The experiment utilized a circular-arc bump with a height of 1.905 cm and a
length of 20.32 cm attached to a thin-walled cylinder of 15.24 cm diameter. The experiment
was performed in the NASA-Ames, 2ft x 2ft transonic wind tunnel (a closed return,
variable density, continuous-running tunnel with 21% open porous-slotted
upper and lower walls). The boundary layer incident on the bump was approximately
1 cm thick. In the experimental case with Mach number of 0.875, the combination
of shock and trailing-edge adverse gradient caused flow separation. The flow
subsequently reattached downstream of the bump.
It is important to note that this axisymmetric case is not a 2-D computation; it uses a
periodic (rotated) grid system with appropriate boundary conditions on the periodic sides of the grid.
Also, the current BCs for this CFD case assume basically an unconstrained "freestream-type"
boundary using a Riemann invariant BC (similar to
the way this case was computed back in the 1990s). This is very different from the wind tunnel
experiment itself (see below).
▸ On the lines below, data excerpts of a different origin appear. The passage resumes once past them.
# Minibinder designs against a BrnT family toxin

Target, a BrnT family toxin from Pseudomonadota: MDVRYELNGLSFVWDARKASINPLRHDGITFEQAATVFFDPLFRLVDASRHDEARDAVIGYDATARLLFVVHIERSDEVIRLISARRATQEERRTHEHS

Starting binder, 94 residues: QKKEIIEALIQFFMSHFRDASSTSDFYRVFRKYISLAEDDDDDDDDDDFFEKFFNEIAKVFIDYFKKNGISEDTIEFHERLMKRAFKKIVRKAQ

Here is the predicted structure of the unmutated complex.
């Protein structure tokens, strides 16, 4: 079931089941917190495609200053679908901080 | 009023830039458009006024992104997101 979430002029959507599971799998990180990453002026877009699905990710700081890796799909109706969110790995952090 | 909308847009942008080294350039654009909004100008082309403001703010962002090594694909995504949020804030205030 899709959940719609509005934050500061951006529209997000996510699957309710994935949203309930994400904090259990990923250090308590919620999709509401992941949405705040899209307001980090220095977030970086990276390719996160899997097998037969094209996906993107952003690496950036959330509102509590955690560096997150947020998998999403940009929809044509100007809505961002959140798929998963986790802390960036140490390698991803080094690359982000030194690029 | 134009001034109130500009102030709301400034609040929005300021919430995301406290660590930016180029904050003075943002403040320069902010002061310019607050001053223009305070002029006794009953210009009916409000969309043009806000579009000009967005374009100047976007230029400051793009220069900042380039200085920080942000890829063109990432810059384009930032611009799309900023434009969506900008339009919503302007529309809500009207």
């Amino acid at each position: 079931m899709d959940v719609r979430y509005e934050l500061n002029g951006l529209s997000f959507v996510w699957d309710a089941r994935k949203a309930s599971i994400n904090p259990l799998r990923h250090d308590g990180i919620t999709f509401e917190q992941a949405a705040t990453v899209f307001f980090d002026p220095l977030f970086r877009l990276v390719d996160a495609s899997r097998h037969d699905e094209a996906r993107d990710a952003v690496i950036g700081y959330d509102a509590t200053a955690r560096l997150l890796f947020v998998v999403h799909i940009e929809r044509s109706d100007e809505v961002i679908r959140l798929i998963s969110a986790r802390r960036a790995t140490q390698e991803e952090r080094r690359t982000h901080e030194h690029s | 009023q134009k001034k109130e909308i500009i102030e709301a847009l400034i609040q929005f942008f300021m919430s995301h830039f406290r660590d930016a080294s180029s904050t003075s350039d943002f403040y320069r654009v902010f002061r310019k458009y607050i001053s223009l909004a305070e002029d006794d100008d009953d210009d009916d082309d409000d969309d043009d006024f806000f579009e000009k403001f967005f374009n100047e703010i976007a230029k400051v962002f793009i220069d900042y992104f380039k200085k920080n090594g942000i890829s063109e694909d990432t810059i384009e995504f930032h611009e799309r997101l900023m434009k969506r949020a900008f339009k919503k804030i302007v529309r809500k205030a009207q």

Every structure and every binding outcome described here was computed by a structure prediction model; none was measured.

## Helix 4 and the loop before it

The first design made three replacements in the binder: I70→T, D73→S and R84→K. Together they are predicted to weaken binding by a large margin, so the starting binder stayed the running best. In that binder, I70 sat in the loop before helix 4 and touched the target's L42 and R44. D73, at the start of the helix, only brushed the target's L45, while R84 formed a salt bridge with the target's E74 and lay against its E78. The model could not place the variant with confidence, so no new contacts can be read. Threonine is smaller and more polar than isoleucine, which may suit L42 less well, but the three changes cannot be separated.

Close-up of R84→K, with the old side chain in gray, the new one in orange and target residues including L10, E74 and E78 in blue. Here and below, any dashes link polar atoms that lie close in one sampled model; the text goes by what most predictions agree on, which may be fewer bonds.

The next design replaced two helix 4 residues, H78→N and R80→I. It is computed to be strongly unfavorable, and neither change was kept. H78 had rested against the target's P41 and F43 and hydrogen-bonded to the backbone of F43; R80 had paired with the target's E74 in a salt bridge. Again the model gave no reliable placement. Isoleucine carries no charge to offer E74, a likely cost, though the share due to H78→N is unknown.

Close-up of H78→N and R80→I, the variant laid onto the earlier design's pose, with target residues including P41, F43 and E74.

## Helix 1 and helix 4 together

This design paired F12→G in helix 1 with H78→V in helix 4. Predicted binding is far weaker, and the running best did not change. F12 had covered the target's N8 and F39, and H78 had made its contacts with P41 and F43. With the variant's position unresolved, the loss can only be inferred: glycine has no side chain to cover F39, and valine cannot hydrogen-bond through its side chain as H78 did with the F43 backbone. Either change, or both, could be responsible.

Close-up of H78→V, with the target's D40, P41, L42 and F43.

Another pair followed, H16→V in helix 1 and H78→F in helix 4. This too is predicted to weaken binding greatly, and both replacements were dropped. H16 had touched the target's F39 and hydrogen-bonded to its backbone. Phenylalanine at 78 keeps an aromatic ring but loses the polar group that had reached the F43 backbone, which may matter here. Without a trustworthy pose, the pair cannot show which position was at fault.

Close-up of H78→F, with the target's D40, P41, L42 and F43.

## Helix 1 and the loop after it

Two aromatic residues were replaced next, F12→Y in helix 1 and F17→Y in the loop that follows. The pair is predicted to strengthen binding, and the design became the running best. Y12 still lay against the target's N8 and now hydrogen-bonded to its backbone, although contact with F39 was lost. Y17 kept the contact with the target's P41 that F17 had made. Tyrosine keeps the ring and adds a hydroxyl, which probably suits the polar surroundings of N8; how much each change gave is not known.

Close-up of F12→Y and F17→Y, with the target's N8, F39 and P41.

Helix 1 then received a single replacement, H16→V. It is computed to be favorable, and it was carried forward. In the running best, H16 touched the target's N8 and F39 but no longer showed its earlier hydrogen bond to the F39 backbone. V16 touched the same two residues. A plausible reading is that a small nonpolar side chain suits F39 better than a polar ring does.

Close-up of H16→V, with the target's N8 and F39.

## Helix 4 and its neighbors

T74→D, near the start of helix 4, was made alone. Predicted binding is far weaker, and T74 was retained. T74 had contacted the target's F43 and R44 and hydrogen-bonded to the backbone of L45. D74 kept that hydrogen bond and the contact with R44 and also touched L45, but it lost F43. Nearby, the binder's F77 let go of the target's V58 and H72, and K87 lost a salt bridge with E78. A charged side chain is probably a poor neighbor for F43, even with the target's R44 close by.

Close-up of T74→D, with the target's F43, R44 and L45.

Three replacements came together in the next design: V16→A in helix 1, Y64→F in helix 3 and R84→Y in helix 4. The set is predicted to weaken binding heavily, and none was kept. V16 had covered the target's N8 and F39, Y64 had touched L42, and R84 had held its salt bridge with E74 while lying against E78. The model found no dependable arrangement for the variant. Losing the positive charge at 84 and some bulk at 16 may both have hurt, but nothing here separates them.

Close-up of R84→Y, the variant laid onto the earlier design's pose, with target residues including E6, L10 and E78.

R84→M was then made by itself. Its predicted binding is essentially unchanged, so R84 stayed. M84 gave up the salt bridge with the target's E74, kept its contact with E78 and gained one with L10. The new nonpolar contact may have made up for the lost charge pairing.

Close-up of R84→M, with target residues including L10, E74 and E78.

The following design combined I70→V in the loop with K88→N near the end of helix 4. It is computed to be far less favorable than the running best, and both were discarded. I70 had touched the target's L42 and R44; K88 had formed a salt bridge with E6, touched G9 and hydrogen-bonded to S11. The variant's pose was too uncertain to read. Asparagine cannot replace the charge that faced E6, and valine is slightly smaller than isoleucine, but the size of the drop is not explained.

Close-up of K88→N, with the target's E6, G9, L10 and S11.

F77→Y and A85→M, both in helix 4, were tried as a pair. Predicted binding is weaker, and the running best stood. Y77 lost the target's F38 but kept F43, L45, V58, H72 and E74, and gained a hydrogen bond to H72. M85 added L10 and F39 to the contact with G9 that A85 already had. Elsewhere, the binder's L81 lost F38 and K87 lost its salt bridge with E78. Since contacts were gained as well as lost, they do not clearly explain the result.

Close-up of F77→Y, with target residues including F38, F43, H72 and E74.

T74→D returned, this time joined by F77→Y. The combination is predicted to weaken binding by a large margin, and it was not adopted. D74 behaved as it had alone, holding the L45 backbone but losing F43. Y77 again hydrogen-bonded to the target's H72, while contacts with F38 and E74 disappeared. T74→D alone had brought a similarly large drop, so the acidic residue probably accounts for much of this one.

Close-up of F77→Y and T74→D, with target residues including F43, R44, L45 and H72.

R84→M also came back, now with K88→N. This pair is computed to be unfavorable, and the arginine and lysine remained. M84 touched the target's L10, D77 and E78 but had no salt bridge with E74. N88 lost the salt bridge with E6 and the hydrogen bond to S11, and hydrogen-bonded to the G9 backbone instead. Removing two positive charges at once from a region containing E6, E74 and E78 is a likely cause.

However, the results are still considered representative.
With the goal of obtaining more extensive flow field data at a lower chord Re number and
measurements of skin friction, experiments were conducted at the Sandia National Laboratories,
Albuquerque, New Mexico as described in "Experimental Characterization of an Axisymmetric Transonic
Separated Flow for Computational Fluid Dynamics Validation" by Lynch et al. (AIAA Journal,
Vol. 61, No. 4, 2023, pp. 1623-1638,
https://doi.org/10.2514/1.J062278).
An available download of the experimental data can be found on the TMR website at:
Exp: Sandia Axisymmetric Transonic Bump (revisiting Bachalo-Johnson).
This axisymmetric bump was also tested in a solid-wall 6ft x 6ft tunnel (see AIAA Journal 22(7),1984:1001-1003,
https://doi.org/10.2514/3.48539,
AIAA Paper 85-1683,
https://doi.org/10.2514/6.1985-1683,
and AIAA Journal 25(2),1987:252-259,
https://doi.org/10.2514/3.9615.
Only surface pressure data and separation/reattachment locations as determined from oil-flow
visualizations were obtained in this larger wind tunnel.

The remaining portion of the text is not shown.